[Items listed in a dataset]
▼▼▼
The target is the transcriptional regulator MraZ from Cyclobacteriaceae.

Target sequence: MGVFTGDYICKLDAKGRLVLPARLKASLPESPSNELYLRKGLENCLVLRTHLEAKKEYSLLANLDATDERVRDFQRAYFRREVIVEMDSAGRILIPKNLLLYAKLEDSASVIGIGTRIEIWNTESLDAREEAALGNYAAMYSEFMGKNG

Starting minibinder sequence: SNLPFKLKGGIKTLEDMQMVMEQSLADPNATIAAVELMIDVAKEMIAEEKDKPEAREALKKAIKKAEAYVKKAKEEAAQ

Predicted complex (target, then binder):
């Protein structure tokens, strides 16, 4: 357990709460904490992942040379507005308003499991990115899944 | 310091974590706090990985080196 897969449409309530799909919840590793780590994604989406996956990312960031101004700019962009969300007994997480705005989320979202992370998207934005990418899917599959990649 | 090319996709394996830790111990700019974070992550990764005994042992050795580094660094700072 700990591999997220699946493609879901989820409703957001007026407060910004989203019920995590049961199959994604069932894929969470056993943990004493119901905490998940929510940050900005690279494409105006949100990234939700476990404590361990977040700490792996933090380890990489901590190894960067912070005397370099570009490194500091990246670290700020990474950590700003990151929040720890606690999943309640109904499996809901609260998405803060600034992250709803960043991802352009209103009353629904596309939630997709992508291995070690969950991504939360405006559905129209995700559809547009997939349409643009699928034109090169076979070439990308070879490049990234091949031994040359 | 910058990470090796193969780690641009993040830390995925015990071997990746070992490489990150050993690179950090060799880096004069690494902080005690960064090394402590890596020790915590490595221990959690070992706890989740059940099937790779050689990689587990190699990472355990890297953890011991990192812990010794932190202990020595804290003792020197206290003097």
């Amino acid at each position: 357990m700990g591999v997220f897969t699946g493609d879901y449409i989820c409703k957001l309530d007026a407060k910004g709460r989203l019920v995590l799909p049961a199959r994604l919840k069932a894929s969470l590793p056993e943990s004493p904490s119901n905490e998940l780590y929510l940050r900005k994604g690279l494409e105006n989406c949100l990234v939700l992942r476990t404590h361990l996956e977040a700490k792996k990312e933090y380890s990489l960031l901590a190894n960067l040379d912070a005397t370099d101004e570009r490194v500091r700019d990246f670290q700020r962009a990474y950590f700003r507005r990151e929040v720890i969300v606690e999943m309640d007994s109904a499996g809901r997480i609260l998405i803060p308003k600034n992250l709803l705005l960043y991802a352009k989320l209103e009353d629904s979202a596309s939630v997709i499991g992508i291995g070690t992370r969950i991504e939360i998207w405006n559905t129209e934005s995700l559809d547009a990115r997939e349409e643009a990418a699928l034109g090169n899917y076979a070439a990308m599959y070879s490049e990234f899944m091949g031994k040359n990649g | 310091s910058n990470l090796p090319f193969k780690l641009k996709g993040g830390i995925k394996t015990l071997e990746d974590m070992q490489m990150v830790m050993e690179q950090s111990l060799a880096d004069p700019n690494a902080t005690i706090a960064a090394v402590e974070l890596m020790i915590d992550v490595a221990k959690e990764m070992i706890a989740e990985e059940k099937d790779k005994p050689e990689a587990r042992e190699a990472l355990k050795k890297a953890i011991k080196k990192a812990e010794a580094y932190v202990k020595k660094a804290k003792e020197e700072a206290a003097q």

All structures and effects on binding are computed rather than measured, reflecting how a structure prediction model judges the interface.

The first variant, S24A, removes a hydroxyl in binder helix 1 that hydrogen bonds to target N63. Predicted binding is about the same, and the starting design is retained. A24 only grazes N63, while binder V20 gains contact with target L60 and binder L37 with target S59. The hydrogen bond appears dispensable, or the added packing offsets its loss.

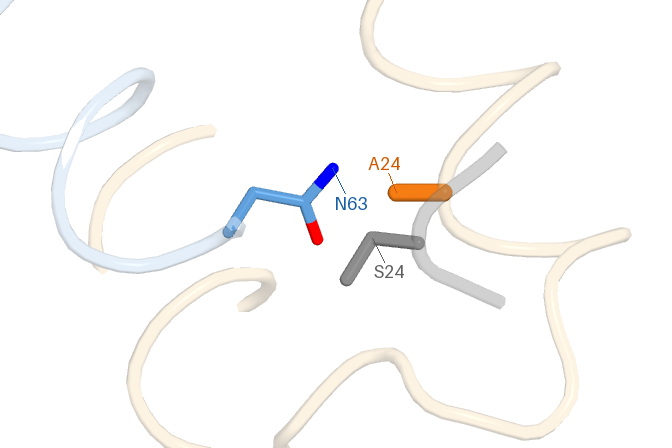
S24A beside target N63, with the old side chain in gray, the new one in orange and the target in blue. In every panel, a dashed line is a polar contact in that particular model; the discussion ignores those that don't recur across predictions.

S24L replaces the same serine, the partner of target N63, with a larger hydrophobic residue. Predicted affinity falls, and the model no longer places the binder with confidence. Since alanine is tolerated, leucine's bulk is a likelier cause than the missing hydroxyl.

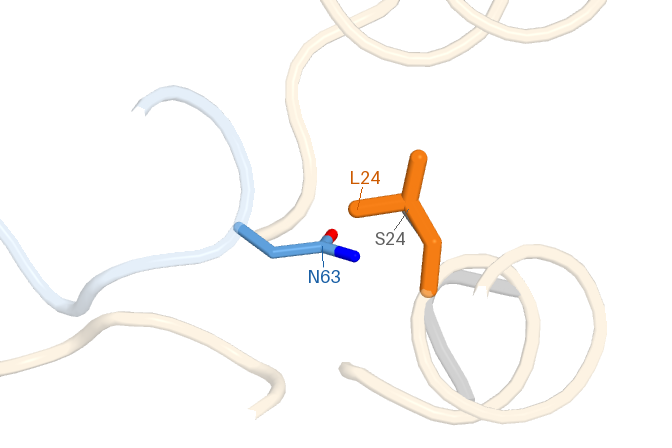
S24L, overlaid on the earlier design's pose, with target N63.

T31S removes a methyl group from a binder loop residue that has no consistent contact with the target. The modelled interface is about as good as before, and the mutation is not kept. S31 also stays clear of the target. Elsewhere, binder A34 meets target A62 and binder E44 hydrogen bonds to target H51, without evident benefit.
▲▲▲
• _About this exercise_:
Since the copy should hold text only, set down each record exactly and leave the pictures out.

• _Exercise solution_:
The target is the transcriptional regulator MraZ from Cyclobacteriaceae.

Target sequence: MGVFTGDYICKLDAKGRLVLPARLKASLPESPSNELYLRKGLENCLVLRTHLEAKKEYSLLANLDATDERVRDFQRAYFRREVIVEMDSAGRILIPKNLLLYAKLEDSASVIGIGTRIEIWNTESLDAREEAALGNYAAMYSEFMGKNG

Starting minibinder sequence: SNLPFKLKGGIKTLEDMQMVMEQSLADPNATIAAVELMIDVAKEMIAEEKDKPEAREALKKAIKKAEAYVKKAKEEAAQ

Predicted complex (target, then binder):
């Protein structure tokens, strides 16, 4: 357990709460904490992942040379507005308003499991990115899944 | 310091974590706090990985080196 897969449409309530799909919840590793780590994604989406996956990312960031101004700019962009969300007994997480705005989320979202992370998207934005990418899917599959990649 | 090319996709394996830790111990700019974070992550990764005994042992050795580094660094700072 700990591999997220699946493609879901989820409703957001007026407060910004989203019920995590049961199959994604069932894929969470056993943990004493119901905490998940929510940050900005690279494409105006949100990234939700476990404590361990977040700490792996933090380890990489901590190894960067912070005397370099570009490194500091990246670290700020990474950590700003990151929040720890606690999943309640109904499996809901609260998405803060600034992250709803960043991802352009209103009353629904596309939630997709992508291995070690969950991504939360405006559905129209995700559809547009997939349409643009699928034109090169076979070439990308070879490049990234091949031994040359 | 910058990470090796193969780690641009993040830390995925015990071997990746070992490489990150050993690179950090060799880096004069690494902080005690960064090394402590890596020790915590490595221990959690070992706890989740059940099937790779050689990689587990190699990472355990890297953890011991990192812990010794932190202990020595804290003792020197206290003097």
């Amino acid at each position: 357990m700990g591999v997220f897969t699946g493609d879901y449409i989820c409703k957001l309530d007026a407060k910004g709460r989203l019920v995590l799909p049961a199959r994604l919840k069932a894929s969470l590793p056993e943990s004493p904490s119901n905490e998940l780590y929510l940050r900005k994604g690279l494409e105006n989406c949100l990234v939700l992942r476990t404590h361990l996956e977040a700490k792996k990312e933090y380890s990489l960031l901590a190894n960067l040379d912070a005397t370099d101004e570009r490194v500091r700019d990246f670290q700020r962009a990474y950590f700003r507005r990151e929040v720890i969300v606690e999943m309640d007994s109904a499996g809901r997480i609260l998405i803060p308003k600034n992250l709803l705005l960043y991802a352009k989320l209103e009353d629904s979202a596309s939630v997709i499991g992508i291995g070690t992370r969950i991504e939360i998207w405006n559905t129209e934005s995700l559809d547009a990115r997939e349409e643009a990418a699928l034109g090169n899917y076979a070439a990308m599959y070879s490049e990234f899944m091949g031994k040359n990649g | 310091s910058n990470l090796p090319f193969k780690l641009k996709g993040g830390i995925k394996t015990l071997e990746d974590m070992q490489m990150v830790m050993e690179q950090s111990l060799a880096d004069p700019n690494a902080t005690i706090a960064a090394v402590e974070l890596m020790i915590d992550v490595a221990k959690e990764m070992i706890a989740e990985e059940k099937d790779k005994p050689e990689a587990r042992e190699a990472l355990k050795k890297a953890i011991k080196k990192a812990e010794a580094y932190v202990k020595k660094a804290k003792e020197e700072a206290a003097q």

All structures and effects on binding are computed rather than measured, reflecting how a structure prediction model judges the interface.

The first variant, S24A, removes a hydroxyl in binder helix 1 that hydrogen bonds to target N63. Predicted binding is about the same, and the starting design is retained. A24 only grazes N63, while binder V20 gains contact with target L60 and binder L37 with target S59. The hydrogen bond appears dispensable, or the added packing offsets its loss.

S24A beside target N63, with the old side chain in gray, the new one in orange and the target in blue. In every panel, a dashed line is a polar contact in that particular model; the discussion ignores those that don't recur across predictions.

S24L replaces the same serine, the partner of target N63, with a larger hydrophobic residue. Predicted affinity falls, and the model no longer places the binder with confidence. Since alanine is tolerated, leucine's bulk is a likelier cause than the missing hydroxyl.

S24L, overlaid on the earlier design's pose, with target N63.

T31S removes a methyl group from a binder loop residue that has no consistent contact with the target. The modelled interface is about as good as before, and the mutation is not kept. S31 also stays clear of the target. Elsewhere, binder A34 meets target A62 and binder E44 hydrogen bonds to target H51, without evident benefit.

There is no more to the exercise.